● **STUDY MATERIAL**:
-------------------------

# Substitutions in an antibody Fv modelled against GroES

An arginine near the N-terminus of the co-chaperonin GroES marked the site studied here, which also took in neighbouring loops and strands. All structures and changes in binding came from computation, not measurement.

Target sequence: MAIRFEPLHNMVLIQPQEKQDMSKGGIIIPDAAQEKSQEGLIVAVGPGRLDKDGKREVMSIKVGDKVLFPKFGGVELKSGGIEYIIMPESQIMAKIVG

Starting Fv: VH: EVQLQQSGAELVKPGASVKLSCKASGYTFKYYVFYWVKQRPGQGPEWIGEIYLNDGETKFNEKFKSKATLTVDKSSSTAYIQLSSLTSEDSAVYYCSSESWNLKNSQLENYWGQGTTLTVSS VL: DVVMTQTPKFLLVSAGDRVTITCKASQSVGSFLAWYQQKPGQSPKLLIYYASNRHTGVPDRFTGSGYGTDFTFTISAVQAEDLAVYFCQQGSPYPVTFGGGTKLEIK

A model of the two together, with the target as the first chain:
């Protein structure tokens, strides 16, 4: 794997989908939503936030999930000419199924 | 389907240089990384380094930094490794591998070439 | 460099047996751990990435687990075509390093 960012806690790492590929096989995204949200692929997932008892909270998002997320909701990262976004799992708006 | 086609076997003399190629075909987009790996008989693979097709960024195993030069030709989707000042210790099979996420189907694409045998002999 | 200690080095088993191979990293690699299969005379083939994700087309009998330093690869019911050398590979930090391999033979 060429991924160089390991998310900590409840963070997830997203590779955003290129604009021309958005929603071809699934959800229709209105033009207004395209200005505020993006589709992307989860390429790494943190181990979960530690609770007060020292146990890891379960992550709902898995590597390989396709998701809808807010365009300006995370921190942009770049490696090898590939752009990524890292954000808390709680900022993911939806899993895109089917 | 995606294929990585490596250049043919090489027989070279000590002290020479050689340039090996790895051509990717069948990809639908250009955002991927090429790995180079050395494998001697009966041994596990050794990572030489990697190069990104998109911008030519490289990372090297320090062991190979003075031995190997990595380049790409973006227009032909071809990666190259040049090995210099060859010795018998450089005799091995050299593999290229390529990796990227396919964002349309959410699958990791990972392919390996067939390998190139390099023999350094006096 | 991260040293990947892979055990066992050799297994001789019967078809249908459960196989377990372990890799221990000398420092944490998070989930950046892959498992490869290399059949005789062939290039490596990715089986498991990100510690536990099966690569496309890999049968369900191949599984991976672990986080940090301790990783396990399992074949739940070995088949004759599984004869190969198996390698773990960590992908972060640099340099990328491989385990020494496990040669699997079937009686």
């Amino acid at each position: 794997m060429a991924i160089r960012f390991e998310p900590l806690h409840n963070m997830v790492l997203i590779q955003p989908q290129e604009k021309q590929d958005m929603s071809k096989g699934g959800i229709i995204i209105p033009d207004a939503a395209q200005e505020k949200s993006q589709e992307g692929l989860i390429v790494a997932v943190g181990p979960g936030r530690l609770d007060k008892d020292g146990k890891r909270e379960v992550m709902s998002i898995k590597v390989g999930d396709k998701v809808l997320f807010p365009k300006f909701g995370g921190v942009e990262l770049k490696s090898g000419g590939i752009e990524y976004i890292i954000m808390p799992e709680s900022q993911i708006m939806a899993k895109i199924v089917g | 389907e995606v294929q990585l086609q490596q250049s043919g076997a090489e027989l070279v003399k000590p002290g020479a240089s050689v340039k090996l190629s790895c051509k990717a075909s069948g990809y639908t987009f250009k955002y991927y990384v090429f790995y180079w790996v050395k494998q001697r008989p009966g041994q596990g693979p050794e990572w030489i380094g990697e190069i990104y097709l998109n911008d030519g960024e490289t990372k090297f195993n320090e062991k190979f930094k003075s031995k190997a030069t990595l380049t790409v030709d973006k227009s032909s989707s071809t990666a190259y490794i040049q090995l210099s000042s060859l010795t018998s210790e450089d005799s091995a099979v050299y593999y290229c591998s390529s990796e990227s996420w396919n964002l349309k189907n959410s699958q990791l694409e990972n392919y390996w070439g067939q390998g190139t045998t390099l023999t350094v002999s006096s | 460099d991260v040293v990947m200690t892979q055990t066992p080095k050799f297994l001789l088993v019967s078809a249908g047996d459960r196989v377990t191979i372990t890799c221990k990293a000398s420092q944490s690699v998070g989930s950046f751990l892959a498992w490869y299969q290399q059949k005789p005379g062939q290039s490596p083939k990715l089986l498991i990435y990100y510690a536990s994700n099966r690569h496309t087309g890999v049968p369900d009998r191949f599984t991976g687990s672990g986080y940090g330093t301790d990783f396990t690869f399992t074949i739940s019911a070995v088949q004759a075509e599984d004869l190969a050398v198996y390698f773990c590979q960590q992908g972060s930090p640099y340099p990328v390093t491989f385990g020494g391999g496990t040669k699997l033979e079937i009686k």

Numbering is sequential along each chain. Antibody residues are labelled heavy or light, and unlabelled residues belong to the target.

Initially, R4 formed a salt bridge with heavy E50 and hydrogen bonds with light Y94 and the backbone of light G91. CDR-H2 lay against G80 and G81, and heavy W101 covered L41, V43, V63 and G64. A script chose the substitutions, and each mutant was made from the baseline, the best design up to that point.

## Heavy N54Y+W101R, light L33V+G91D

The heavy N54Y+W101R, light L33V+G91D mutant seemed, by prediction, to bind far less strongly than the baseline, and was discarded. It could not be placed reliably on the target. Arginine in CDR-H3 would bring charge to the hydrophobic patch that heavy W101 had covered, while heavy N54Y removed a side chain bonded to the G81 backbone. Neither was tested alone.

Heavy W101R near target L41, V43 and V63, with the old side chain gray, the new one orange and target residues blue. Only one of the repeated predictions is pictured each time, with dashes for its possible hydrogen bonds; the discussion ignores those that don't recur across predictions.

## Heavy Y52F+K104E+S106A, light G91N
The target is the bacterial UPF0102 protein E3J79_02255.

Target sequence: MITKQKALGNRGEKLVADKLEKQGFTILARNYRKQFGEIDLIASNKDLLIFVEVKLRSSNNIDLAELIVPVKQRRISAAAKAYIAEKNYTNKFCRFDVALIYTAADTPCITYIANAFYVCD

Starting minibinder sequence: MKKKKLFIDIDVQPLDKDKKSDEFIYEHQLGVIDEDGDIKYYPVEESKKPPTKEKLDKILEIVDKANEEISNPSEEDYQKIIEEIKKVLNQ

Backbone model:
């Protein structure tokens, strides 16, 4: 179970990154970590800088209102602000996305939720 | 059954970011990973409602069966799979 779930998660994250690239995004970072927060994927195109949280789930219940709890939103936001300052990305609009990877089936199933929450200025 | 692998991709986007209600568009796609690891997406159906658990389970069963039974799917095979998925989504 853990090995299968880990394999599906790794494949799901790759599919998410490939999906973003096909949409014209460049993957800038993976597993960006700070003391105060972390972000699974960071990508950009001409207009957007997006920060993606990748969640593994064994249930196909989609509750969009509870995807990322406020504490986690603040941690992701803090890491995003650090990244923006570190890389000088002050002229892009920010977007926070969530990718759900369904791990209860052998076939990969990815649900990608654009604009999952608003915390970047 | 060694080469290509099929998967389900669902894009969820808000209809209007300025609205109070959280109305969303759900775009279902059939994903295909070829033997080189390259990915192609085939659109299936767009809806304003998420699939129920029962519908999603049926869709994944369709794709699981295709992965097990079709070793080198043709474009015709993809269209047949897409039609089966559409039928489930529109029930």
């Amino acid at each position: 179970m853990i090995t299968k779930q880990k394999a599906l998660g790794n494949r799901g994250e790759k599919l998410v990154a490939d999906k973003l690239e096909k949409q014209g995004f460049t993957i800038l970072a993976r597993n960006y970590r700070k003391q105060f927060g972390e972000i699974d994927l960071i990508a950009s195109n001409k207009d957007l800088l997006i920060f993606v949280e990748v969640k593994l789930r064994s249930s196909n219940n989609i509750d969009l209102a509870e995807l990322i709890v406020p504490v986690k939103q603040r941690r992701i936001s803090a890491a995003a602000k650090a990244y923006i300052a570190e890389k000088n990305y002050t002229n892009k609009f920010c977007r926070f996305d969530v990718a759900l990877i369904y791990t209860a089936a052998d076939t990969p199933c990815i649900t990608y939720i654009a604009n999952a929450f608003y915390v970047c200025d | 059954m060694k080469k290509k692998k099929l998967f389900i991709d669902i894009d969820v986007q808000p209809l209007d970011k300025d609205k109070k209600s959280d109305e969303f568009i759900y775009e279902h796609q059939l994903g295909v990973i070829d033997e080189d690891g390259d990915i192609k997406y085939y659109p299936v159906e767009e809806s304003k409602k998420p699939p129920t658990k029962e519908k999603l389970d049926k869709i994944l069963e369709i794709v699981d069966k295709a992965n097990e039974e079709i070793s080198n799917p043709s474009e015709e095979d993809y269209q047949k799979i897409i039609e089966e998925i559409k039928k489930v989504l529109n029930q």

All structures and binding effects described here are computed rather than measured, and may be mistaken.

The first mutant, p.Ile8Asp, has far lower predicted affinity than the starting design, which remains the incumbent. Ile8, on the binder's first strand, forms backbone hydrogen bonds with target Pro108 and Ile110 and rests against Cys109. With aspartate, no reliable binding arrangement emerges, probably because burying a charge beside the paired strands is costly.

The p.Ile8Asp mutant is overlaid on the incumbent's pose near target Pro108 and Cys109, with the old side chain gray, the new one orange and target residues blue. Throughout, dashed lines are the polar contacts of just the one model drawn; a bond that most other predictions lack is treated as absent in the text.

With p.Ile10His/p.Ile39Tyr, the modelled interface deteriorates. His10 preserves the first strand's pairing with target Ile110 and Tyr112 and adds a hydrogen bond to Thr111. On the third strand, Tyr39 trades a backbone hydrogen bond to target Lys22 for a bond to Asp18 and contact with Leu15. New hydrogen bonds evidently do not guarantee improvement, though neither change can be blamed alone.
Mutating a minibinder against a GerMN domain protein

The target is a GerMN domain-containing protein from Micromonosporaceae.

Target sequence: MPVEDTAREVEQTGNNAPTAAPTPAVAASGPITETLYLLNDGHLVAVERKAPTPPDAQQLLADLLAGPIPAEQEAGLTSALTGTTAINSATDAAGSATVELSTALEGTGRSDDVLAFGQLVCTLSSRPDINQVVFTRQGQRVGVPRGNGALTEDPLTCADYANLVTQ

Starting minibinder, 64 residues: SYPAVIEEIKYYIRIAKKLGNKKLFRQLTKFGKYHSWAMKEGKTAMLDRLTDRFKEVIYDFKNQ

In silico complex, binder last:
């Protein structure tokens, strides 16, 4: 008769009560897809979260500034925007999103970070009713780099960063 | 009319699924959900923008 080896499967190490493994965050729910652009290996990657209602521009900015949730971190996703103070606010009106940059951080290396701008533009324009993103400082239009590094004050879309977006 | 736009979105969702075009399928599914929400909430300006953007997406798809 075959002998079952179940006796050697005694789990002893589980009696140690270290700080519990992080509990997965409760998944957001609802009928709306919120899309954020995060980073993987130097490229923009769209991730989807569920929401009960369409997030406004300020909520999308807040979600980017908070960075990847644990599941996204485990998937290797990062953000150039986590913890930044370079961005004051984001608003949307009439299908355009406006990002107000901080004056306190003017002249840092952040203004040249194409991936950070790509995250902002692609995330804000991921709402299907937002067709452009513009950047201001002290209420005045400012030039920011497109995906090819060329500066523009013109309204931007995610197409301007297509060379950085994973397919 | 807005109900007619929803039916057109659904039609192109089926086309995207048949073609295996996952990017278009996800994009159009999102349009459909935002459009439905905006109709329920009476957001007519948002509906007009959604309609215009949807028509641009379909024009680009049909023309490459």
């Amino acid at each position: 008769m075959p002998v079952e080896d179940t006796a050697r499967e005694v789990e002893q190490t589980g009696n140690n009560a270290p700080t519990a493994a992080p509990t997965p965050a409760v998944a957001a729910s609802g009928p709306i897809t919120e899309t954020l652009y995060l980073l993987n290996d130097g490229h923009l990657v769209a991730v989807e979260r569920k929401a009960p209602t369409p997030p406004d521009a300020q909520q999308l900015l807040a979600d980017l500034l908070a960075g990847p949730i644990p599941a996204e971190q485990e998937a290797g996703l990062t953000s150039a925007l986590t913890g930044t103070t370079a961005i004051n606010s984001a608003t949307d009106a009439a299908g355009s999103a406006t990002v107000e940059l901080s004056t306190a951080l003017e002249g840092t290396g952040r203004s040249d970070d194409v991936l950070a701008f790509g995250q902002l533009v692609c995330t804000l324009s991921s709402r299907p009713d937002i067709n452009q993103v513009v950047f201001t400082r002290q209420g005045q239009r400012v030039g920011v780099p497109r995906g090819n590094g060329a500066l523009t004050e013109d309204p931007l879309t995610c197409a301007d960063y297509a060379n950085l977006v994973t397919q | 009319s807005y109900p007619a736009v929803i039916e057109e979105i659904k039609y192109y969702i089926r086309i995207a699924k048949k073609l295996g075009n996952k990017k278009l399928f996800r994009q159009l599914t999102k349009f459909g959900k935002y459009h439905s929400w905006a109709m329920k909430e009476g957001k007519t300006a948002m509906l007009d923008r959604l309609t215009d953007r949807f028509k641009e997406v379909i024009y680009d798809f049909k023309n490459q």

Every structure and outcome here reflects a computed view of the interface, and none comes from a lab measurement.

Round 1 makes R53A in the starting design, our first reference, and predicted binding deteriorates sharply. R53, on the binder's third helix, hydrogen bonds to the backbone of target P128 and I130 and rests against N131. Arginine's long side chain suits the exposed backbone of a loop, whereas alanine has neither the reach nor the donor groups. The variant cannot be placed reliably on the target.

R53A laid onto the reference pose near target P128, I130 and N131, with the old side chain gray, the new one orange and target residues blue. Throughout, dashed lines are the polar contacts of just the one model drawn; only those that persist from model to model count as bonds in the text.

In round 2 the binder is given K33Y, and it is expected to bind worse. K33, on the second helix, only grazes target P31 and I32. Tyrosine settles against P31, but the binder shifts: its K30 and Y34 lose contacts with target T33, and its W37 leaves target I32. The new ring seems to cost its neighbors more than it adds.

-------------------------

● **WORK REQUEST**:
Exact reproduction is required. Give the lines of the data from its first line through the line containing "A model of the", and no others.

● **COMPLETED TASK**:
# Substitutions in an antibody Fv modelled against GroES

An arginine near the N-terminus of the co-chaperonin GroES marked the site studied here, which also took in neighbouring loops and strands. All structures and changes in binding came from computation, not measurement.

Target sequence: MAIRFEPLHNMVLIQPQEKQDMSKGGIIIPDAAQEKSQEGLIVAVGPGRLDKDGKREVMSIKVGDKVLFPKFGGVELKSGGIEYIIMPESQIMAKIVG

Starting Fv: VH: EVQLQQSGAELVKPGASVKLSCKASGYTFKYYVFYWVKQRPGQGPEWIGEIYLNDGETKFNEKFKSKATLTVDKSSSTAYIQLSSLTSEDSAVYYCSSESWNLKNSQLENYWGQGTTLTVSS VL: DVVMTQTPKFLLVSAGDRVTITCKASQSVGSFLAWYQQKPGQSPKLLIYYASNRHTGVPDRFTGSGYGTDFTFTISAVQAEDLAVYFCQQGSPYPVTFGGGTKLEIK

A model of the two together, with the target as the first chain:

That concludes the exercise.